### Assignment:
Reproduce exactly, and only, the lines running from the start of the entries below to the line containing "Structural biologist: Predicted affinity is".

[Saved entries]
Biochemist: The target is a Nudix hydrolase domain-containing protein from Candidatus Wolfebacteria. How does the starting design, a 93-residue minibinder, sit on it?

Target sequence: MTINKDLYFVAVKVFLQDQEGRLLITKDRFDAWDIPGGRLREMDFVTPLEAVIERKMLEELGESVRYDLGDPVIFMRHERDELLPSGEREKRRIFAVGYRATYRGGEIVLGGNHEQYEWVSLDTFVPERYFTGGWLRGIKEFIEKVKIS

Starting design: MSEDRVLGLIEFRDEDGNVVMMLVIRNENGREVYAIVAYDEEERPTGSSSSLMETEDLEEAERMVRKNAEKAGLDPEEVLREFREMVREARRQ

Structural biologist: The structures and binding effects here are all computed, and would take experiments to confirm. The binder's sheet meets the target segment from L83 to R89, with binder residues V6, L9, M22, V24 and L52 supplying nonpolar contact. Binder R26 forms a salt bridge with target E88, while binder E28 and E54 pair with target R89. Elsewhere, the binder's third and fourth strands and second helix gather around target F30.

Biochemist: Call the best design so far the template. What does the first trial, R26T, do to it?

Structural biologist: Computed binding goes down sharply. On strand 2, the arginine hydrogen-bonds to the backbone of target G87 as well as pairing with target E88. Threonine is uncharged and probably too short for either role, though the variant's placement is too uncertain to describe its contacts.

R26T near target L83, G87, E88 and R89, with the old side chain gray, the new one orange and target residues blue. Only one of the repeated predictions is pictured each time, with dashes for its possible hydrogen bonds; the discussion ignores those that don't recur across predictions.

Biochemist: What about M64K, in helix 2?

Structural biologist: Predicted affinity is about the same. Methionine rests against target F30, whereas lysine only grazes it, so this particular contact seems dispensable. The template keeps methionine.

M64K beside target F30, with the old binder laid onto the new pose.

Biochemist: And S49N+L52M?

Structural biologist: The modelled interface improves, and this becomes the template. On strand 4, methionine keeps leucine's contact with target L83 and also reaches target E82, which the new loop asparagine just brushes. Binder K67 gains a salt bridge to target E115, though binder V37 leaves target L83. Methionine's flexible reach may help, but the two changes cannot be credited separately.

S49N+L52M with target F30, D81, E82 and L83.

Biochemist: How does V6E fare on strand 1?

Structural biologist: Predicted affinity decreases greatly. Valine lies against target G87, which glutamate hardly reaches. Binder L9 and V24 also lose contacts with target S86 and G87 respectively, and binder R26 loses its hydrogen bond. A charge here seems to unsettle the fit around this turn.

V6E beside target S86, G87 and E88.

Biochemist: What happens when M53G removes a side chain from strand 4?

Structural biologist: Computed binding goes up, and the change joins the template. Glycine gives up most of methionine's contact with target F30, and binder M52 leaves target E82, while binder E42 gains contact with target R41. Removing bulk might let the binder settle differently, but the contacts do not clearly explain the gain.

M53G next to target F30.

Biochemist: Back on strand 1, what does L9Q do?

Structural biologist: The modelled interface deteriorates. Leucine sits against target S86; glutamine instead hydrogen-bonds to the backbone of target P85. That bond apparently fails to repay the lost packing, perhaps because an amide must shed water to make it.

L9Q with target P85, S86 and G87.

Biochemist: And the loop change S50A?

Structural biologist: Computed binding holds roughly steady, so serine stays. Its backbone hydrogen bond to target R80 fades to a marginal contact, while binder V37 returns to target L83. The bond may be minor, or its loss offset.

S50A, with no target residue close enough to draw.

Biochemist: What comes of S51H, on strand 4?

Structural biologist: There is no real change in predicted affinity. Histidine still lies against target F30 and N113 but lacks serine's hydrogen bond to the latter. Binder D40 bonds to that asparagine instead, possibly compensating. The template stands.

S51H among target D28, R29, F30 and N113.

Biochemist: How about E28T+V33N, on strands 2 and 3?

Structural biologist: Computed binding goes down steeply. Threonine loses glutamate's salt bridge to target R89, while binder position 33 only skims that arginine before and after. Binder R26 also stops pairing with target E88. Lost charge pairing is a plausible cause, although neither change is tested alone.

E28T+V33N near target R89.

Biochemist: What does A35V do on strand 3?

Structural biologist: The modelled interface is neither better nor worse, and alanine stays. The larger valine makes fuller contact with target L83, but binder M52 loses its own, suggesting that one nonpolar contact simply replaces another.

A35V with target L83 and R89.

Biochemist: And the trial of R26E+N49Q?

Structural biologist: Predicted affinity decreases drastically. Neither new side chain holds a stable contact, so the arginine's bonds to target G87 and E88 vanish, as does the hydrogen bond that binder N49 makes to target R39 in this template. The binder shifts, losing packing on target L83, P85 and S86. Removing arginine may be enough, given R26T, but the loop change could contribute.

### Completed exercise:
Biochemist: The target is a Nudix hydrolase domain-containing protein from Candidatus Wolfebacteria. How does the starting design, a 93-residue minibinder, sit on it?

Target sequence: MTINKDLYFVAVKVFLQDQEGRLLITKDRFDAWDIPGGRLREMDFVTPLEAVIERKMLEELGESVRYDLGDPVIFMRHERDELLPSGEREKRRIFAVGYRATYRGGEIVLGGNHEQYEWVSLDTFVPERYFTGGWLRGIKEFIEKVKIS

Starting design: MSEDRVLGLIEFRDEDGNVVMMLVIRNENGREVYAIVAYDEEERPTGSSSSLMETEDLEEAERMVRKNAEKAGLDPEEVLREFREMVREARRQ

Structural biologist: The structures and binding effects here are all computed, and would take experiments to confirm. The binder's sheet meets the target segment from L83 to R89, with binder residues V6, L9, M22, V24 and L52 supplying nonpolar contact. Binder R26 forms a salt bridge with target E88, while binder E28 and E54 pair with target R89. Elsewhere, the binder's third and fourth strands and second helix gather around target F30.

Biochemist: Call the best design so far the template. What does the first trial, R26T, do to it?

Structural biologist: Computed binding goes down sharply. On strand 2, the arginine hydrogen-bonds to the backbone of target G87 as well as pairing with target E88. Threonine is uncharged and probably too short for either role, though the variant's placement is too uncertain to describe its contacts.

R26T near target L83, G87, E88 and R89, with the old side chain gray, the new one orange and target residues blue. Only one of the repeated predictions is pictured each time, with dashes for its possible hydrogen bonds; the discussion ignores those that don't recur across predictions.

Biochemist: What about M64K, in helix 2?

Structural biologist: Predicted affinity is about the same. Methionine rests against target F30, whereas lysine only grazes it, so this particular contact seems dispensable. The template keeps methionine.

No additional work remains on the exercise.